> [The problem]
Identify the lines in the data below that contain "Amino" and give only how many there are.
★ ★ ★ ★ ★
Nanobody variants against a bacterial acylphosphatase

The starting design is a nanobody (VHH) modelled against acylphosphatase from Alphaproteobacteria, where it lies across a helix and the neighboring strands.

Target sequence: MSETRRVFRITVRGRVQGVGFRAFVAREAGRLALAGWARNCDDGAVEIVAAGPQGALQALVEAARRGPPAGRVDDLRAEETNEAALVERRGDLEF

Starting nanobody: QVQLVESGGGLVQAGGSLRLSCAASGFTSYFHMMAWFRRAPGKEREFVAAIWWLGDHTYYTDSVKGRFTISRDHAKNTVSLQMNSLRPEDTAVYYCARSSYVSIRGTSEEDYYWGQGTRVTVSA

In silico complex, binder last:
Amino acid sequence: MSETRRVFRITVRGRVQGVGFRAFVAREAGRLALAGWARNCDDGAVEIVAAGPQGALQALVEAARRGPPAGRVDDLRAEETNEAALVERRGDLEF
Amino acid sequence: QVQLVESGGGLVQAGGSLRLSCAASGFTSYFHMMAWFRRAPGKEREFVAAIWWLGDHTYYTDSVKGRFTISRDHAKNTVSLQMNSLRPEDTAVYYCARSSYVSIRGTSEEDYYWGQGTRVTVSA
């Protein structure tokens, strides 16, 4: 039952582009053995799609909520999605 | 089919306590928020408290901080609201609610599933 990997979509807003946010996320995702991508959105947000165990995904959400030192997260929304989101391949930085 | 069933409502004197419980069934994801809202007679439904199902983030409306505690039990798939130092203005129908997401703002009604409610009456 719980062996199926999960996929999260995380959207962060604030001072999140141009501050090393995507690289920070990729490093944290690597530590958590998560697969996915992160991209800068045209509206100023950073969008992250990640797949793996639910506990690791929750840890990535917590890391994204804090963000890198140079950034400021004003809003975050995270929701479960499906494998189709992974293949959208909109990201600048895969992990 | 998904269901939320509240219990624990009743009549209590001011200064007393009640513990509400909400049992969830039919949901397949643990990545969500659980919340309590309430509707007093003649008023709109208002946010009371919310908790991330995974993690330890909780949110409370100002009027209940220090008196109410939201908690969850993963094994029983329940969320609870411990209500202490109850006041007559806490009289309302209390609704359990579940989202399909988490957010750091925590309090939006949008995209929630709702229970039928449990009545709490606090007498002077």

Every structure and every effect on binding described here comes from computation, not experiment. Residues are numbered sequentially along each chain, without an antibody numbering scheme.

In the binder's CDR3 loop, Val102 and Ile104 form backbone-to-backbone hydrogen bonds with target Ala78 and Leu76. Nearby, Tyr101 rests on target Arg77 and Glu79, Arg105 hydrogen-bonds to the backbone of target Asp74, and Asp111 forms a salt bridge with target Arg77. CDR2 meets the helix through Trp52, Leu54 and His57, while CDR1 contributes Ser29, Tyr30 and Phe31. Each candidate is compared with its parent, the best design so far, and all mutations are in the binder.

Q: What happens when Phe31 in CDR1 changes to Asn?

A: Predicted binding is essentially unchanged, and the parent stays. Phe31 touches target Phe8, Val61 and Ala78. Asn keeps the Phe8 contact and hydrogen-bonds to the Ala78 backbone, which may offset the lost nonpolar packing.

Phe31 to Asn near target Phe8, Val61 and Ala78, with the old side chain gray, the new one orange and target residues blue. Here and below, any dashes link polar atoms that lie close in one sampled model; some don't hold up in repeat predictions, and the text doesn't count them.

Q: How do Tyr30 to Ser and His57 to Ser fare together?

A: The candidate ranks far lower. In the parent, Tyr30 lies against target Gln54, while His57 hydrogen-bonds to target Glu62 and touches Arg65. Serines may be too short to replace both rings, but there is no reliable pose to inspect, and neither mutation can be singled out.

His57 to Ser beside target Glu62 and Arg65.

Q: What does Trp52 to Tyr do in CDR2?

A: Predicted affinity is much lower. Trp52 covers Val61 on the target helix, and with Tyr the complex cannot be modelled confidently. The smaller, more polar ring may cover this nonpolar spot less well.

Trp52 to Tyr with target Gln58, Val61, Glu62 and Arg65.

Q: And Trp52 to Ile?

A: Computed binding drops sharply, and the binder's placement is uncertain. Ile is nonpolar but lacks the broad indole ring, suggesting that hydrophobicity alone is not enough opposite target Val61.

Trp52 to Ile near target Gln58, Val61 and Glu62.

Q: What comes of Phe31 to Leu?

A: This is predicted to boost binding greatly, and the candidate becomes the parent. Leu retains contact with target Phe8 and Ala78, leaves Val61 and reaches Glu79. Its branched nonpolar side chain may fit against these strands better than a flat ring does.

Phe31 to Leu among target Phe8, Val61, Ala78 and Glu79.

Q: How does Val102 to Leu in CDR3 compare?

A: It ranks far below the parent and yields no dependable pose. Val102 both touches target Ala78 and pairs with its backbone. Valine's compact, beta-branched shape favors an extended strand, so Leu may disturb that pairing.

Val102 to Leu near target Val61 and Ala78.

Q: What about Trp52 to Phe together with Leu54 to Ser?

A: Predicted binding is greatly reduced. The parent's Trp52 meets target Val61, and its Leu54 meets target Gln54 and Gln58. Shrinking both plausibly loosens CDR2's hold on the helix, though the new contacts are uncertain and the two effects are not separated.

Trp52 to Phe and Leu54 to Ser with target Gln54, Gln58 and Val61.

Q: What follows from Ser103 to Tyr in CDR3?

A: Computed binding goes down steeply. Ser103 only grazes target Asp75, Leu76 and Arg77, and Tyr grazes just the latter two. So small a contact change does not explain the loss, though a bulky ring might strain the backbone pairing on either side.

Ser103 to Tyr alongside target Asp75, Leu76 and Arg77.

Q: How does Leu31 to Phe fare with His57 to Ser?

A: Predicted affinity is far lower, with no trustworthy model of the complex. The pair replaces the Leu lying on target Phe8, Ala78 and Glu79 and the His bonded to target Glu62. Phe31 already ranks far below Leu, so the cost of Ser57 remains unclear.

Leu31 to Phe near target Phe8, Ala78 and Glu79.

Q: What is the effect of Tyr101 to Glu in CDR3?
★ ★ ★ ★ ★
> [Task response]
2